Levels and Curves joins all the other non destructive filters—this is pretty awesome. You can use Levels and Curves on shape layers, even combine in the same filters list, tweaking both at the same time, and add a Curves filter multiple times to the same image.

[…]

We fixed hundreds of minor bugs. Bugs that built up over the years that very few people ever encountered, like “the shortcut key for zooming in doesn’t work when the keyboard layout is set to Dvorak - Qwerty ⌘”. So we fixed pretty much all of those. It took months and months of work, it was super boring and mind numbing and it was really hard to justify, and it made Acorn 5 super late. But we did it anyway, because something in us felt that software quality has been going downhill in general, and we sure as heck weren’t going to let that happen to Acorn. So we took a long break from adding features and just fixed stuff.

And if you reported one of these bugs that was fixed in Acorn 5 and we haven’t already sent you a license—let us know and we’ll make you one. (See, another good reason to report any bugs you find—free stuff!).

Gus Mueller:

But wait - Acorn already has Curves and Levels, right? Yes, but in Acorn 5 they are baked into the existing filter chain. So now you can add Levels to your Curves and then a blur and then why not add Curves again after that and finish with a Drop Shadow filter? Then save the file and open it up again and remove the second Curves because that’s just too much what were you thinking? And then you realize Curves and Levels are now non-destructive and that’s amazing.

I like the way the documentation is done, e.g. Shape Processor, Levels, Curves.

There’s no upgrade pricing, presumably because of the Mac App Store:

For a limited time (until the end of September, 2015) we are offering Acorn at a sweet discount price of $24.99. This discount is available to both new users and previous users of Acorn. When October rolls around Acorn will bump its price up again.

Go 1.5

Andrew Gerrand (comments):

The compiler tool chain was translated from C to Go, removing the last vestiges of C code from the Go code base. The garbage collector was completely redesigned, yielding a dramatic reduction in garbage collection pause times. Related improvements to the scheduler allowed us to change the default GOMAXPROCS value (the number of concurrently executing goroutines) from 1 to the number of logical CPUs. Changes to the linker enable distributing Go packages as shared libraries to link into Go programs, and building Go packages into archives or shared libraries that may be linked into or loaded by C programs (design doc).

[…]

The only language change is very minor, the lifting of a restriction in the map literal syntax to make them more succinct and consistent with slice literals.
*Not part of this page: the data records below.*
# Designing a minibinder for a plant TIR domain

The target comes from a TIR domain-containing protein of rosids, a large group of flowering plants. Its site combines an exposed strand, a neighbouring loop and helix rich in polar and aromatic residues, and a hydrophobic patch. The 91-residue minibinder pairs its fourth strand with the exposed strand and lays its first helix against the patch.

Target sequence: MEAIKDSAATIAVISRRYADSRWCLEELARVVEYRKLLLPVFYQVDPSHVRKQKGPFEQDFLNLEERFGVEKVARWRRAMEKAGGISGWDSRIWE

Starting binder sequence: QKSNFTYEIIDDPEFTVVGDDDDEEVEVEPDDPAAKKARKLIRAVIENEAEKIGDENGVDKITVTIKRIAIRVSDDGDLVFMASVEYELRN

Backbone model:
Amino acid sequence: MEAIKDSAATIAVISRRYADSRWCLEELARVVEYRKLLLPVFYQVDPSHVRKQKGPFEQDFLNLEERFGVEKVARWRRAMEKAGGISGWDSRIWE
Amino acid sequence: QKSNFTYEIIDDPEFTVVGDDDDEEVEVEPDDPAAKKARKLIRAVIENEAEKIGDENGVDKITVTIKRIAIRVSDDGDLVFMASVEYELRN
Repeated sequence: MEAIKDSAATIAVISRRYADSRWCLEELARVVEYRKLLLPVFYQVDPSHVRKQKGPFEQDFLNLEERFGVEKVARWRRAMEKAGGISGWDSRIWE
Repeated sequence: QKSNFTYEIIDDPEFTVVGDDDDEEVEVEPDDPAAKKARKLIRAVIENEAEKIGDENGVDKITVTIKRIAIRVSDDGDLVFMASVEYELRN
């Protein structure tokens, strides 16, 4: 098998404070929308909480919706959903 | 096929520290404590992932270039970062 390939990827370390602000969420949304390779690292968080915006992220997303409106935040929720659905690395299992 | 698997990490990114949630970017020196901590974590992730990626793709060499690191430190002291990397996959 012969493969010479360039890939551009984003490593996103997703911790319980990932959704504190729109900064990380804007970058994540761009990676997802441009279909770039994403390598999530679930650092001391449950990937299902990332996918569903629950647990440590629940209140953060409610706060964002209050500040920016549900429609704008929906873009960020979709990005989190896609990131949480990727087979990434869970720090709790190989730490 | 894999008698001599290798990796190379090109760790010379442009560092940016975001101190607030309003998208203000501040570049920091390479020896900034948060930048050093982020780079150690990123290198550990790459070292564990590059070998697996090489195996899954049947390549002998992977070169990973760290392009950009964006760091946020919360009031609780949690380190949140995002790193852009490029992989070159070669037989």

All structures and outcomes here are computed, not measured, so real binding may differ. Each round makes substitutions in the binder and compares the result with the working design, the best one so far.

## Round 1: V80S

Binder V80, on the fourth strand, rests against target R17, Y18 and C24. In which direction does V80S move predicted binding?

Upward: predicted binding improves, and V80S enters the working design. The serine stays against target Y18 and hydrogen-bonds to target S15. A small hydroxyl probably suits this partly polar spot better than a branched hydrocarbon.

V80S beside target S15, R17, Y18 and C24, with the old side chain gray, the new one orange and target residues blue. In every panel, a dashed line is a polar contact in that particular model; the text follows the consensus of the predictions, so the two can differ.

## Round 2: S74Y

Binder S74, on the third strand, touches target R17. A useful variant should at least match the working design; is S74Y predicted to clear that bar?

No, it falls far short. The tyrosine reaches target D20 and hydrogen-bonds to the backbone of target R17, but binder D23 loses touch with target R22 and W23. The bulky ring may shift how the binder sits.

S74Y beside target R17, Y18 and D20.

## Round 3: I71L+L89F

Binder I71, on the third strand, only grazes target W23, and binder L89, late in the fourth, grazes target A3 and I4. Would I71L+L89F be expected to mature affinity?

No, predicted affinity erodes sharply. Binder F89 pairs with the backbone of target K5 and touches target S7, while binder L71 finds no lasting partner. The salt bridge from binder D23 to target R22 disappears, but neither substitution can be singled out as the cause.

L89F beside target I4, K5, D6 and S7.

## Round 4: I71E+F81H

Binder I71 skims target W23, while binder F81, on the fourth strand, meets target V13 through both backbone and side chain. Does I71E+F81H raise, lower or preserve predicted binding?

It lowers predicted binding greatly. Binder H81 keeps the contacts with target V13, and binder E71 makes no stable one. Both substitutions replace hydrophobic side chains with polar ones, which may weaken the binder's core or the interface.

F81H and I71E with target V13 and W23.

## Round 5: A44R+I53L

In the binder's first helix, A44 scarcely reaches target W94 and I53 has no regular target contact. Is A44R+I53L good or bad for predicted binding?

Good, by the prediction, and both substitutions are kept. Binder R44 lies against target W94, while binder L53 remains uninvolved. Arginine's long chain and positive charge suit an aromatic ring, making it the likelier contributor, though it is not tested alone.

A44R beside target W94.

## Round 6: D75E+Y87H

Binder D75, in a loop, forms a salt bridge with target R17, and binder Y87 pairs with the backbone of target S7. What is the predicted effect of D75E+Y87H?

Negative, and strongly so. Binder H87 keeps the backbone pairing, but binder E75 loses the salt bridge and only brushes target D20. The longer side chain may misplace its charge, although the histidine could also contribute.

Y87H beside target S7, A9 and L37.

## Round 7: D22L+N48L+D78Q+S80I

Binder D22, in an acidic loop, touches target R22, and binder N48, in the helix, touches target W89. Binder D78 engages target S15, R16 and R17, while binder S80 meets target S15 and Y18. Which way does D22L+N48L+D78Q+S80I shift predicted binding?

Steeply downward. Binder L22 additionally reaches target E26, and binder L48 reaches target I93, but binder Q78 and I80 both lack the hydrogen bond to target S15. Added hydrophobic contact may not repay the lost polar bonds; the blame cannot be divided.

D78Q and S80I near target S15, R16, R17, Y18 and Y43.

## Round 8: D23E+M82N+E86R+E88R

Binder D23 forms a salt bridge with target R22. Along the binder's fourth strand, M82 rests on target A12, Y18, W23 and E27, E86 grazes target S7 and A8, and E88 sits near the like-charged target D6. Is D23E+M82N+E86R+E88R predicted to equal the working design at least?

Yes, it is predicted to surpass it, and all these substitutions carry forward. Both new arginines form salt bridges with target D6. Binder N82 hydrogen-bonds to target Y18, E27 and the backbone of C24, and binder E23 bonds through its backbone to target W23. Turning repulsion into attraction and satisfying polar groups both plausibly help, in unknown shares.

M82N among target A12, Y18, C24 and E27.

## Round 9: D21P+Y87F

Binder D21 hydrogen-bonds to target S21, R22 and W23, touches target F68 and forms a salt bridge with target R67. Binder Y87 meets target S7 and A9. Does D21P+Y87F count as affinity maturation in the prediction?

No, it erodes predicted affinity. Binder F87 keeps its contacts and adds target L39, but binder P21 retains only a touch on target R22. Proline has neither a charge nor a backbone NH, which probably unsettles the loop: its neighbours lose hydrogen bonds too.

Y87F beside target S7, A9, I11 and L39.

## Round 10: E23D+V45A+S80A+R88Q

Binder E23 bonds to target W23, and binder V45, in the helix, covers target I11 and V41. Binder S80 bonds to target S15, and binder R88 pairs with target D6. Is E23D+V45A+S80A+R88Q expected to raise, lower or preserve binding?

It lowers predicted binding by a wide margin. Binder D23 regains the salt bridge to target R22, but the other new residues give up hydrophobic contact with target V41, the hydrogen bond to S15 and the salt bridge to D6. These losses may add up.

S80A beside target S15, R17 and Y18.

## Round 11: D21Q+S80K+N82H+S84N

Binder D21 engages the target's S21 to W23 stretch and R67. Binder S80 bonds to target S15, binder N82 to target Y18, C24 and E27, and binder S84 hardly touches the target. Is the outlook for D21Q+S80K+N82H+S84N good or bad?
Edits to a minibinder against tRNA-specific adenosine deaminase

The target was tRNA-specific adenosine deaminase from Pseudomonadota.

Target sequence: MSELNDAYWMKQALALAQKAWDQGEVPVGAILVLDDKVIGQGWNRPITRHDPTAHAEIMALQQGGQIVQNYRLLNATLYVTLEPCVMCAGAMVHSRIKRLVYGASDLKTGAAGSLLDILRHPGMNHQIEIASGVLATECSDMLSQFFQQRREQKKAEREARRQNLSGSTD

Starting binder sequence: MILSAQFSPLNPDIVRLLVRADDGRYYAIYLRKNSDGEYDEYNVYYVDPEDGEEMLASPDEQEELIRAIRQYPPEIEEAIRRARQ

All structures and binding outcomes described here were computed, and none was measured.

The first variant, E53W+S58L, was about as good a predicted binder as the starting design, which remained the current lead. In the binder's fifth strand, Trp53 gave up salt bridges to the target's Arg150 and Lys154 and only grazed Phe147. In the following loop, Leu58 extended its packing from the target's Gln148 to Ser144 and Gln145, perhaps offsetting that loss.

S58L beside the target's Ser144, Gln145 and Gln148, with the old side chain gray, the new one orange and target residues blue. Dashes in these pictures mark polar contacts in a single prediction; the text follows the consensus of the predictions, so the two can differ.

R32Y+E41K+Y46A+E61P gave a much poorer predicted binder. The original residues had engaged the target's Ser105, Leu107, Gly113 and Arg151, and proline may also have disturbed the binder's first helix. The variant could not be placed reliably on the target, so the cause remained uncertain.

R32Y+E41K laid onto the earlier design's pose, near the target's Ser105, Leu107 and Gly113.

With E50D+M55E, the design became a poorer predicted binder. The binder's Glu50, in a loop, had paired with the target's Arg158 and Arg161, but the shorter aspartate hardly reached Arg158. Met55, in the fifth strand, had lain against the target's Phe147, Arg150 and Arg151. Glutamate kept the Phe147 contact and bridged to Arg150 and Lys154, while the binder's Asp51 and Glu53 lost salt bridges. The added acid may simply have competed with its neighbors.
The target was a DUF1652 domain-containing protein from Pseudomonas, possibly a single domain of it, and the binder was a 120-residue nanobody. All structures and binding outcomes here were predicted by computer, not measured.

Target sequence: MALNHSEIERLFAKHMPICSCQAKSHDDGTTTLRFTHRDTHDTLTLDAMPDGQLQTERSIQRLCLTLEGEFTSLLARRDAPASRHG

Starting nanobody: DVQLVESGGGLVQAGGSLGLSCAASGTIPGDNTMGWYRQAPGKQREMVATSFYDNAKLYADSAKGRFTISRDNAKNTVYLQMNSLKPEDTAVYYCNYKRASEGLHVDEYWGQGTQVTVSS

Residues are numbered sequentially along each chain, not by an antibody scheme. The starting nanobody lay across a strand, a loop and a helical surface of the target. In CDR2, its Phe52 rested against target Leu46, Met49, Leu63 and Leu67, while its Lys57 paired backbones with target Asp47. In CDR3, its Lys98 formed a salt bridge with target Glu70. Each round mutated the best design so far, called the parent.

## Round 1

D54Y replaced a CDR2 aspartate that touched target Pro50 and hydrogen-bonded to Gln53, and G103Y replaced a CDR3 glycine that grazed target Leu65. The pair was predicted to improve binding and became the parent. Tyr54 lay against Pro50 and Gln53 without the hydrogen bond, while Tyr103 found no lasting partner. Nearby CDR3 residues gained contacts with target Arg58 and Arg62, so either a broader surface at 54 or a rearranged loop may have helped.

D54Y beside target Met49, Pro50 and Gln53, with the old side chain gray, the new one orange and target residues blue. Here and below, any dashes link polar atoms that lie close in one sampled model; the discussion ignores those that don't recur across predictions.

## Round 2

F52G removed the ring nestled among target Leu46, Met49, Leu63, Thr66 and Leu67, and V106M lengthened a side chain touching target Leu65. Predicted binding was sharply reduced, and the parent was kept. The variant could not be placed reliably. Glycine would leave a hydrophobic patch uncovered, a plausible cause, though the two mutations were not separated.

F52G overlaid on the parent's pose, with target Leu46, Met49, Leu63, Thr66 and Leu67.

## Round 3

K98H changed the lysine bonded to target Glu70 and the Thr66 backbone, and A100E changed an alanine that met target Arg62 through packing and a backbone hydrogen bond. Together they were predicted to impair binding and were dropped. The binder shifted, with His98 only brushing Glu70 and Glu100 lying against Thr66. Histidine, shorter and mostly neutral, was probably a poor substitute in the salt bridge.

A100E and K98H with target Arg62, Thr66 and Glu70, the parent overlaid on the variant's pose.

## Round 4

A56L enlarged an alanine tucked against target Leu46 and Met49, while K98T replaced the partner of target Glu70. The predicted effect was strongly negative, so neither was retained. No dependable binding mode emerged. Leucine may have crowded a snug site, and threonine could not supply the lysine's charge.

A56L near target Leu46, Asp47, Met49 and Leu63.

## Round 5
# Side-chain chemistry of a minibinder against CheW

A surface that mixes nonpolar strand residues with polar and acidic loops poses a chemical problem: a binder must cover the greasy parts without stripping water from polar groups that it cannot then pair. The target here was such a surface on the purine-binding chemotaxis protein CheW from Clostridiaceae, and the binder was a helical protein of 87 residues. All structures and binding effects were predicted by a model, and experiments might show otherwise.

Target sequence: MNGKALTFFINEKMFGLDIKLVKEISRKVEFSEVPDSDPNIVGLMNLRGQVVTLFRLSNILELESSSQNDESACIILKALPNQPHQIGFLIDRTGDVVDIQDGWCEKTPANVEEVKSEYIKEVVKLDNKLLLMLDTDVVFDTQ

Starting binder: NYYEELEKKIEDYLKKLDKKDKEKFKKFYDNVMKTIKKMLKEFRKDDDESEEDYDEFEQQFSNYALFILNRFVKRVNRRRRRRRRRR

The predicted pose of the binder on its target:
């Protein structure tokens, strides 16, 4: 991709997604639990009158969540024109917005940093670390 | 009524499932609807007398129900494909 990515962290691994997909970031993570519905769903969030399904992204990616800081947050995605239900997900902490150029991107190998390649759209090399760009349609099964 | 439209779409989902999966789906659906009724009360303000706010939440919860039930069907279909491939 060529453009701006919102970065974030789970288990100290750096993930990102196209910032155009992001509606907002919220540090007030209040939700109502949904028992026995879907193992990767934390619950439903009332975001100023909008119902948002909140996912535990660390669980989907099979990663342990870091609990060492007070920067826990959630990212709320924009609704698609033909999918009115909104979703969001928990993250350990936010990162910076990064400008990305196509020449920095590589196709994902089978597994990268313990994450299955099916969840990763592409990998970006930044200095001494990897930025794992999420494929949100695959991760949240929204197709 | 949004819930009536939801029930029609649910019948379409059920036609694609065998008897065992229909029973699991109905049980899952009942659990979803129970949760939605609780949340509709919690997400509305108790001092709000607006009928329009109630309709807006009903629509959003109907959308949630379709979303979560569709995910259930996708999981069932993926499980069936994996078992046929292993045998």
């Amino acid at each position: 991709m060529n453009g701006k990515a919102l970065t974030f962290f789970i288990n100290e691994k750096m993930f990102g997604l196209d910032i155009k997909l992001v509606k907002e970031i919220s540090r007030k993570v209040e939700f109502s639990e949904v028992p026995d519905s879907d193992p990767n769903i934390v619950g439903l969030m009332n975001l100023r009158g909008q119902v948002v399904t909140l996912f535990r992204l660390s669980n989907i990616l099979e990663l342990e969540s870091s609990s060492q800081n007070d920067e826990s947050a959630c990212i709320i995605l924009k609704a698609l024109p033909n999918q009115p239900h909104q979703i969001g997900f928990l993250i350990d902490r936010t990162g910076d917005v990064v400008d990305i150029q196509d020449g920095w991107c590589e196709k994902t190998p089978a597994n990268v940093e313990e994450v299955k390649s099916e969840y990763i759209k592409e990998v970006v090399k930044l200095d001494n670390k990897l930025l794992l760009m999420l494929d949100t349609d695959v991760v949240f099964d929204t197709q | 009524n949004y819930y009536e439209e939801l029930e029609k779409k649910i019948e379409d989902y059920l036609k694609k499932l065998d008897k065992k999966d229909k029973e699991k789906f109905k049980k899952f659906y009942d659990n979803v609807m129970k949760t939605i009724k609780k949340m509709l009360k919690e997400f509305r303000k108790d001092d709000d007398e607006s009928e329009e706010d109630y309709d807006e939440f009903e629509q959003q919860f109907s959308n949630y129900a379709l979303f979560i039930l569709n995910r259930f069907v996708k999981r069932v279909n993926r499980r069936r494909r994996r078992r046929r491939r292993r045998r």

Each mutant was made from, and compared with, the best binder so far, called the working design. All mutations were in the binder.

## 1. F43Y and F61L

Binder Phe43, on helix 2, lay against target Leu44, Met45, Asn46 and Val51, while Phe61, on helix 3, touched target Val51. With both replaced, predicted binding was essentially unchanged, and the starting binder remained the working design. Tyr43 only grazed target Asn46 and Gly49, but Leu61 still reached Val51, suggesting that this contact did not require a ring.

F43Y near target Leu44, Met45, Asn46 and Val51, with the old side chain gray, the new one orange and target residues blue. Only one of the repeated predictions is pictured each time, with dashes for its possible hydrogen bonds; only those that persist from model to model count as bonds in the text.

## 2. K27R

The standard library saw many additions and improvements, too.

Tonic: Data Visualizing REPL for Node

Tonic (via Wolf Rentzsch, comments):

Tonic has an entire host of object viewers to help you visualize your data. From high level views like graphs and maps, to low level hexadecimal inspectors, you can pick and choose the best way to look at your data after creating it.

[…]

Time traveling in Tonic allows you to rewind your work to a previous point and pick up where you left off. That's because your work is checkpointed after every execution.

[…]

Tonic has built-in support for ES7 async and await making it incredibly async friendly. Instead of fiddling with chains of callbacks, you can write your asynchronous node.js code in a linear and straight-forward way.